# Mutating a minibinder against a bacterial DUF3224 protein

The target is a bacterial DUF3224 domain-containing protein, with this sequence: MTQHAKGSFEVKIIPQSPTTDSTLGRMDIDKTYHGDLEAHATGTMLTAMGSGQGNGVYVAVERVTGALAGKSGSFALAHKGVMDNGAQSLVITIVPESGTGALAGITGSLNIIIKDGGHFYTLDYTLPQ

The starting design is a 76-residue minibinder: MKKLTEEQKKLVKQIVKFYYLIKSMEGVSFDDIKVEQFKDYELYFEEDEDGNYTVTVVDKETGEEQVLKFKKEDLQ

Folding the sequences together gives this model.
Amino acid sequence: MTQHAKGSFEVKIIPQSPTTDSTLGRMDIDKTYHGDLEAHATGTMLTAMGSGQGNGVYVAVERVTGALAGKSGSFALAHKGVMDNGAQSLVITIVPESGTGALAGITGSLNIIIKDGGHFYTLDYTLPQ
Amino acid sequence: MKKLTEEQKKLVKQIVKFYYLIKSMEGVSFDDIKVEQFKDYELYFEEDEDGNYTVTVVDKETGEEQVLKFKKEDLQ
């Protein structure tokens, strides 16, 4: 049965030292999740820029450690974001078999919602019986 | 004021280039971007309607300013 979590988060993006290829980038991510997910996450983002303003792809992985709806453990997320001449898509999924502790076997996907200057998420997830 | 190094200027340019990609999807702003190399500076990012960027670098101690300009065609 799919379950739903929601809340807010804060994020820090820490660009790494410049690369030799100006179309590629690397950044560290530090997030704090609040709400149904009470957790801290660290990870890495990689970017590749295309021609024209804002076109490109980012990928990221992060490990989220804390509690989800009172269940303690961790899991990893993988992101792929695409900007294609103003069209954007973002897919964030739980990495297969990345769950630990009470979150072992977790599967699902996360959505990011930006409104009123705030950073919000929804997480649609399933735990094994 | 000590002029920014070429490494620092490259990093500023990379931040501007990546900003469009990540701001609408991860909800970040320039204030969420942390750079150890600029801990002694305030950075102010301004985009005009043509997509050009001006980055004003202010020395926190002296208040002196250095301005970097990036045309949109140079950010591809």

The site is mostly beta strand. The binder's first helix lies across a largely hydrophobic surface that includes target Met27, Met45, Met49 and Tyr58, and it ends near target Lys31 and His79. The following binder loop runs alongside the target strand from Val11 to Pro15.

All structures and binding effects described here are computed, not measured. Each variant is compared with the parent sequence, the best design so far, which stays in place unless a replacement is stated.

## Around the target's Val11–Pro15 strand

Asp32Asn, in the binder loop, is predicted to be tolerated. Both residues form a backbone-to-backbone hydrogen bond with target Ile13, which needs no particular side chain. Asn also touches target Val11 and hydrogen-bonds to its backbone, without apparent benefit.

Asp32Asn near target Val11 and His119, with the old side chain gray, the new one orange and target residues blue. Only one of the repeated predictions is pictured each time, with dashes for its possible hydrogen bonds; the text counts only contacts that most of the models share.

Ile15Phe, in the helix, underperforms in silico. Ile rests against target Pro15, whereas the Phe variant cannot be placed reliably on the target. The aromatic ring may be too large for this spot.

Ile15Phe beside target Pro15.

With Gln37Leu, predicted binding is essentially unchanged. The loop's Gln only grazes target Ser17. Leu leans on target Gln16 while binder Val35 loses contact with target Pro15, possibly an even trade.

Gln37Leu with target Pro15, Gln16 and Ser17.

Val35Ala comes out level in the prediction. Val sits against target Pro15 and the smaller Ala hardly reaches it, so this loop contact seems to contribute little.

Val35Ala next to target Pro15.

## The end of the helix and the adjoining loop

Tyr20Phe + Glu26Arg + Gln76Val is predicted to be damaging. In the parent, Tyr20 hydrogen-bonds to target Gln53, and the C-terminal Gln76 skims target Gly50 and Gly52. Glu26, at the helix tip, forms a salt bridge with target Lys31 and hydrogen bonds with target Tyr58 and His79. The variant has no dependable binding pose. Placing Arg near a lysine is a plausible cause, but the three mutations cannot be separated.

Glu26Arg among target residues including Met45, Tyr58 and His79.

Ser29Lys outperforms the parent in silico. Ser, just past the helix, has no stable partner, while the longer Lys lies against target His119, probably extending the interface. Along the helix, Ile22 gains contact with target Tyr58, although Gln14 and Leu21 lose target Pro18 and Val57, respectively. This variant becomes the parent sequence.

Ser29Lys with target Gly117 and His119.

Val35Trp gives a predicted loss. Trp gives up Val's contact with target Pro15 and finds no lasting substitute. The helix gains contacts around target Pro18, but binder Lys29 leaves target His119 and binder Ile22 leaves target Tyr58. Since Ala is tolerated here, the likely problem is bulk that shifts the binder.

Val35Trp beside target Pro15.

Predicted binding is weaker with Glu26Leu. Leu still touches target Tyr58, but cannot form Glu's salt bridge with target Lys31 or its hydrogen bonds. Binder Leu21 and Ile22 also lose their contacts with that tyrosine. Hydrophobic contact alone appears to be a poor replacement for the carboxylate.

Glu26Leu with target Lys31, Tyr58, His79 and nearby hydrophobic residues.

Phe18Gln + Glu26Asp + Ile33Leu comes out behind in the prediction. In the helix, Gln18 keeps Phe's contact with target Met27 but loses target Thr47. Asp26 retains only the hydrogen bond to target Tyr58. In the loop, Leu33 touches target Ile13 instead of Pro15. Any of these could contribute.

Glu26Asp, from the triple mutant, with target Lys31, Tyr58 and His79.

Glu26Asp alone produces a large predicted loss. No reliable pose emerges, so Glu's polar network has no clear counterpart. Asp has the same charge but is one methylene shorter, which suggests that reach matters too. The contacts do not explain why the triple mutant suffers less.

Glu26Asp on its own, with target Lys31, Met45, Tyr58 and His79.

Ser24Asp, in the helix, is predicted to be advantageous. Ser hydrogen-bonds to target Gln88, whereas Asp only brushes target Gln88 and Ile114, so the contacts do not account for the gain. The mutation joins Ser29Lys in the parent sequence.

********************

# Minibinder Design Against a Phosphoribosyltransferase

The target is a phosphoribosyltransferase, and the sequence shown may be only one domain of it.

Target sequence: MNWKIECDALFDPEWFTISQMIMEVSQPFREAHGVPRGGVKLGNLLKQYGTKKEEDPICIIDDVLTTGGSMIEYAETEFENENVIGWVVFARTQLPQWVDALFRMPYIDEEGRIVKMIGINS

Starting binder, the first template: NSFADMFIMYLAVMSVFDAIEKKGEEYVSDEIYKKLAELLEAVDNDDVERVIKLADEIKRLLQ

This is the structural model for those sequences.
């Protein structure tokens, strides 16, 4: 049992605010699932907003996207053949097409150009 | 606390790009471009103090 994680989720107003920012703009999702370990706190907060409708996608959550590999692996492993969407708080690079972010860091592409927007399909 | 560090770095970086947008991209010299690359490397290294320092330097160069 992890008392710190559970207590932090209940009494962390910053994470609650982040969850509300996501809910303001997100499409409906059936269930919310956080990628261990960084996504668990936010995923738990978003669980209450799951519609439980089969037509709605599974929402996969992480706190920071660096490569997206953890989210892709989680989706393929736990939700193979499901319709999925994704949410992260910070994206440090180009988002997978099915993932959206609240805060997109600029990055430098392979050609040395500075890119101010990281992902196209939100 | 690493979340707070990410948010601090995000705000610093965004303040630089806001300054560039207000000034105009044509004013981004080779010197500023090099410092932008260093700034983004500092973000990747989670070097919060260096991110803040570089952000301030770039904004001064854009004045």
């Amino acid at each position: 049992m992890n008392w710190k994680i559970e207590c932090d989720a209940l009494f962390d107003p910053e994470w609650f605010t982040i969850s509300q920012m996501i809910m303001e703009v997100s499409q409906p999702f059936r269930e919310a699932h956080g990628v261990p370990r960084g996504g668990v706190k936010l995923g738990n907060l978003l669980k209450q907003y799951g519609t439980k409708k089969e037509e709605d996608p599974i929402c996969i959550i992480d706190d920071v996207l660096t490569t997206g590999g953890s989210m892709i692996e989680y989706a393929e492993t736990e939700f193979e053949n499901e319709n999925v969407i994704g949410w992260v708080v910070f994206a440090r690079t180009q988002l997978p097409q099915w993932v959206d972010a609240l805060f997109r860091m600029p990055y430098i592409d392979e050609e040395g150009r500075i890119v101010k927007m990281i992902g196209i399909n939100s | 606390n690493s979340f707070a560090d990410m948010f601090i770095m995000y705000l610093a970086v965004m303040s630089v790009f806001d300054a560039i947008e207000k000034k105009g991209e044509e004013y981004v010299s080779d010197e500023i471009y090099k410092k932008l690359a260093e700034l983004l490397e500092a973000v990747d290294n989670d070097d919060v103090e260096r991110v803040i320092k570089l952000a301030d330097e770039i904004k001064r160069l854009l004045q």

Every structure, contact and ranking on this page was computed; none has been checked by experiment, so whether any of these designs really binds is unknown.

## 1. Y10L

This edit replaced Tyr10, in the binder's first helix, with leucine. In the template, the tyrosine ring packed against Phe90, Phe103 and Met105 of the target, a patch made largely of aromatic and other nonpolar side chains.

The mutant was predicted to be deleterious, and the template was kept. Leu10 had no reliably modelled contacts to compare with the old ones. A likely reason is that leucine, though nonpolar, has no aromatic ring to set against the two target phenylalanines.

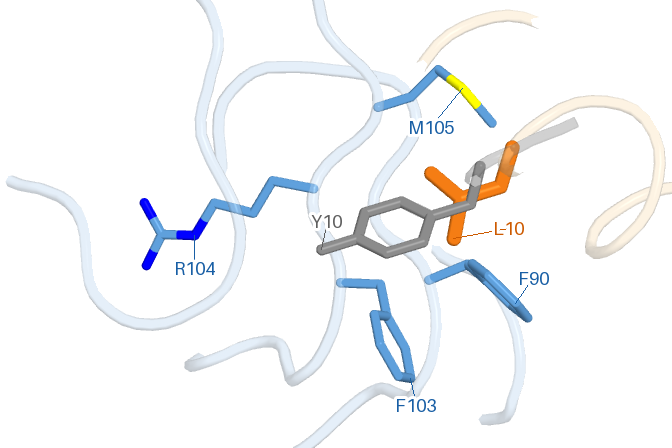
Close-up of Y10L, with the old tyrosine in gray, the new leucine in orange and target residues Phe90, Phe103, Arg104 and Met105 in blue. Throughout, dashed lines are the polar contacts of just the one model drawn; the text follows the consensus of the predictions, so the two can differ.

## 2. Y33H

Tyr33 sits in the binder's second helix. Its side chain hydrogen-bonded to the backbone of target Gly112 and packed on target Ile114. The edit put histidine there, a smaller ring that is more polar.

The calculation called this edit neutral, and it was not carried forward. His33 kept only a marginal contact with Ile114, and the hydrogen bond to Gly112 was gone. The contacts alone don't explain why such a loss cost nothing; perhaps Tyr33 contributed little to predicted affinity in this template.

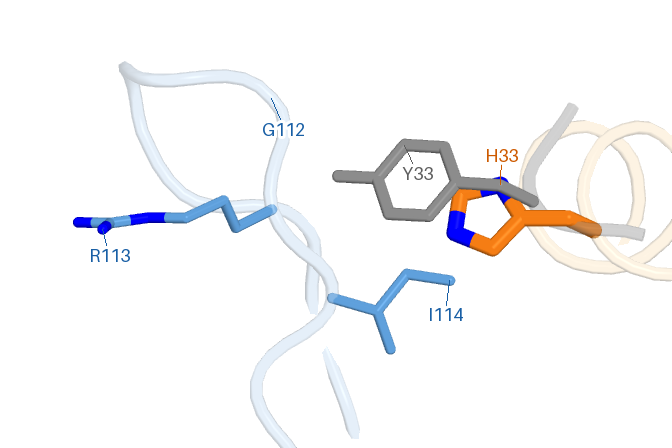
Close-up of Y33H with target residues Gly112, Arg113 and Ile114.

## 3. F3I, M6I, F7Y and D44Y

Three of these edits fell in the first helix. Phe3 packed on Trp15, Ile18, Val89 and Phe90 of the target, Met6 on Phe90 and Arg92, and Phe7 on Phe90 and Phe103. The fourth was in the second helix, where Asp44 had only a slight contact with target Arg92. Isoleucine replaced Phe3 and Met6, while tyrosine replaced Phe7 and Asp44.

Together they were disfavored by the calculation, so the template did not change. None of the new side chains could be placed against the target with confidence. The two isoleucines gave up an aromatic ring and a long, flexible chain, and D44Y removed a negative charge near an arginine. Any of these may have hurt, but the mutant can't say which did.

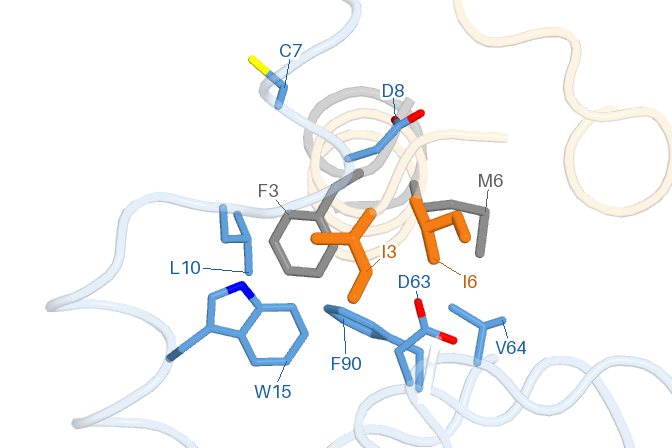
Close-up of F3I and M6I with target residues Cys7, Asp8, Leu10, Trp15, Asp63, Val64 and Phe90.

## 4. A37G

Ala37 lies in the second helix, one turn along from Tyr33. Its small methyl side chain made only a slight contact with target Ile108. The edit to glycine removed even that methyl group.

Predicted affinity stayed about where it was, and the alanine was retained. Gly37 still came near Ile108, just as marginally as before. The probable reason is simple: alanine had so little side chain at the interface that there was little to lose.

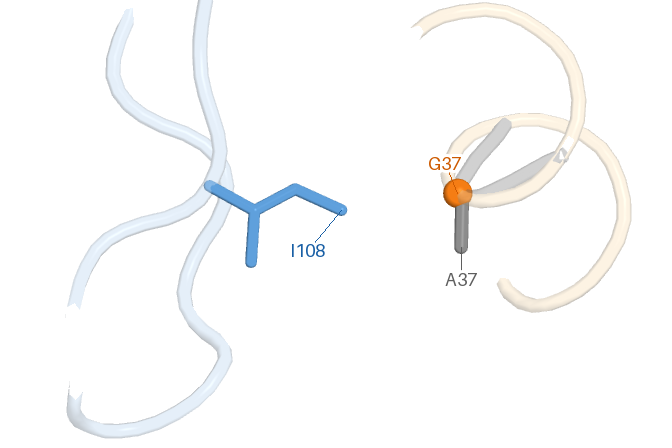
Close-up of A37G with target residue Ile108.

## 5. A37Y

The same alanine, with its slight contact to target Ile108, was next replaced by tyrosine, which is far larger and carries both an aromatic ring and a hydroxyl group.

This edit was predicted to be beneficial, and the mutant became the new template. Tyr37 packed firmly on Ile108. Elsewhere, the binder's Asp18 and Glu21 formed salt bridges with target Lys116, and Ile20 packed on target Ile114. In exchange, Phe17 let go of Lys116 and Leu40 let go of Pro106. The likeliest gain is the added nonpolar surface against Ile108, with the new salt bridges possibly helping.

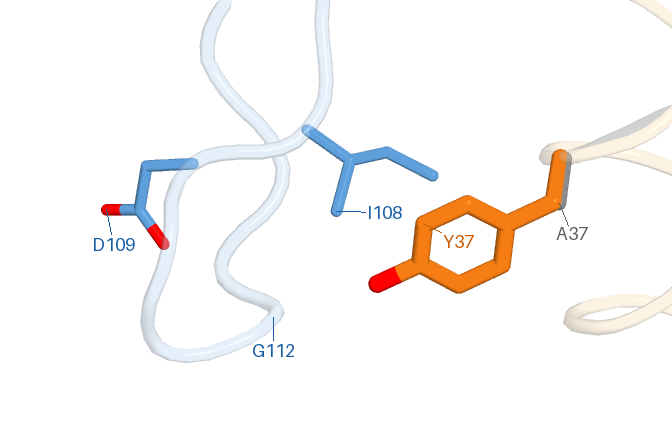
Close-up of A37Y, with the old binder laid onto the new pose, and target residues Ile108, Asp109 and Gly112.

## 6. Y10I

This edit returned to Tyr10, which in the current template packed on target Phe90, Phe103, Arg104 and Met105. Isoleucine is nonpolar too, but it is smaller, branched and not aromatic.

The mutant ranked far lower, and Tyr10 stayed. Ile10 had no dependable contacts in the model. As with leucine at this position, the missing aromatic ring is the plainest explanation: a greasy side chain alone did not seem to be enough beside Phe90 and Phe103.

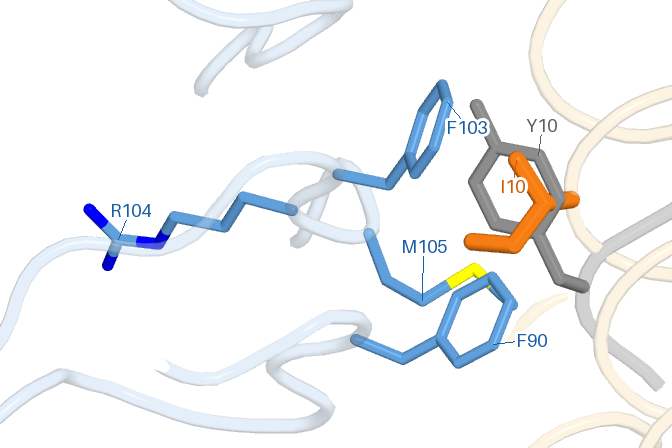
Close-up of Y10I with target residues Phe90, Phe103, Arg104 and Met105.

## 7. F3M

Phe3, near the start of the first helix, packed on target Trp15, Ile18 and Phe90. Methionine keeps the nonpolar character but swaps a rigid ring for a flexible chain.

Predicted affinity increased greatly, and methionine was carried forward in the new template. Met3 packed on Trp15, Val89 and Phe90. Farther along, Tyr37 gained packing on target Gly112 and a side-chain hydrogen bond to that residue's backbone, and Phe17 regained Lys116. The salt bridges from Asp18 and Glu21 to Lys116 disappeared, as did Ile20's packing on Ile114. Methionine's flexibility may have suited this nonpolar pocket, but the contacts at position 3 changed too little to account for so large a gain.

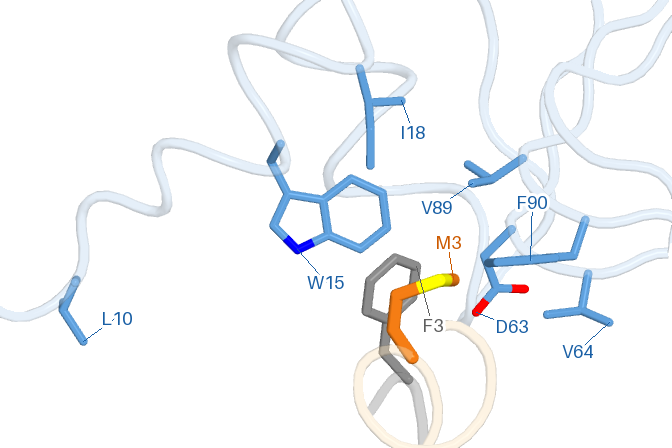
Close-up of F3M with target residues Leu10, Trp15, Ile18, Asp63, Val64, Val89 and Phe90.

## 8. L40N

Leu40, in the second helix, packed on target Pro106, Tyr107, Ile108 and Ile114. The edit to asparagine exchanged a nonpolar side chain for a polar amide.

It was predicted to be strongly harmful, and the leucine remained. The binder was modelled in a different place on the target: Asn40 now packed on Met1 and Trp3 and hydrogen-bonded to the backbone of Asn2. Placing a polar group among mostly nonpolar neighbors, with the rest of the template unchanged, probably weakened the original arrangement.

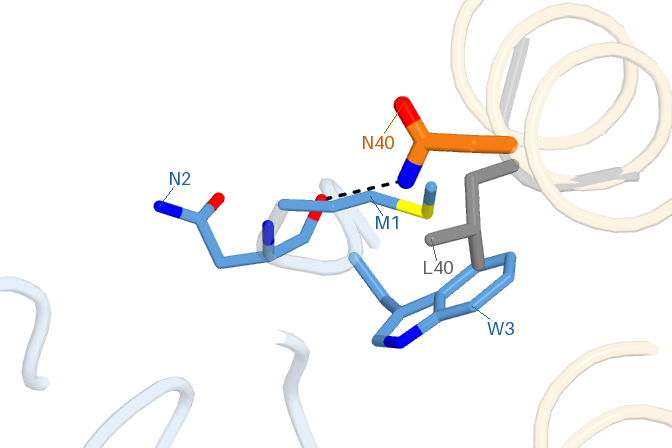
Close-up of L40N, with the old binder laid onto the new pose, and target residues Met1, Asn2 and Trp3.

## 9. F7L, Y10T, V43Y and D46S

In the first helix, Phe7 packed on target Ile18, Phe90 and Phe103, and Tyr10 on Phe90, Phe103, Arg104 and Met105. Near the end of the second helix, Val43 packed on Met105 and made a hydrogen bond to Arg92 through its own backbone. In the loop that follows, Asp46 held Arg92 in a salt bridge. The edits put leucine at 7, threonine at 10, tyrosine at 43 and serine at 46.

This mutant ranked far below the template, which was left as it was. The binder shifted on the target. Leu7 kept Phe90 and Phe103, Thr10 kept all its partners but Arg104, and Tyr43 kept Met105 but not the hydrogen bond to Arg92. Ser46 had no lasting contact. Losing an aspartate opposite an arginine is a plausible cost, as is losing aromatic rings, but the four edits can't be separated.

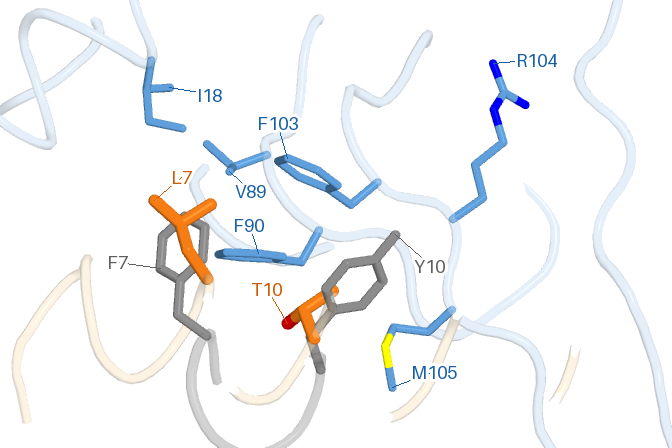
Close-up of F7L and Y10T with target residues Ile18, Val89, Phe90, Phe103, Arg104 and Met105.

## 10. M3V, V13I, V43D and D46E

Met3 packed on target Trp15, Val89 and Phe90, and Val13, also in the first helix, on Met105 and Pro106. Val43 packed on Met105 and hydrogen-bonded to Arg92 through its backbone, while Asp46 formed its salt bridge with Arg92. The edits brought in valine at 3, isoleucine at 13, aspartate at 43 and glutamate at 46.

********************

Task brief. From the data above, reproduce word for word the lines running from the line with "Close-up of F7L" to the line with "Met3 packed on target", ends included.

Task response.
Close-up of F7L and Y10T with target residues Ile18, Val89, Phe90, Phe103, Arg104 and Met105.

## 10. M3V, V13I, V43D and D46E

Met3 packed on target Trp15, Val89 and Phe90, and Val13, also in the first helix, on Met105 and Pro106. Val43 packed on Met105 and hydrogen-bonded to Arg92 through its backbone, while Asp46 formed its salt bridge with Arg92. The edits brought in valine at 3, isoleucine at 13, aspartate at 43 and glutamate at 46.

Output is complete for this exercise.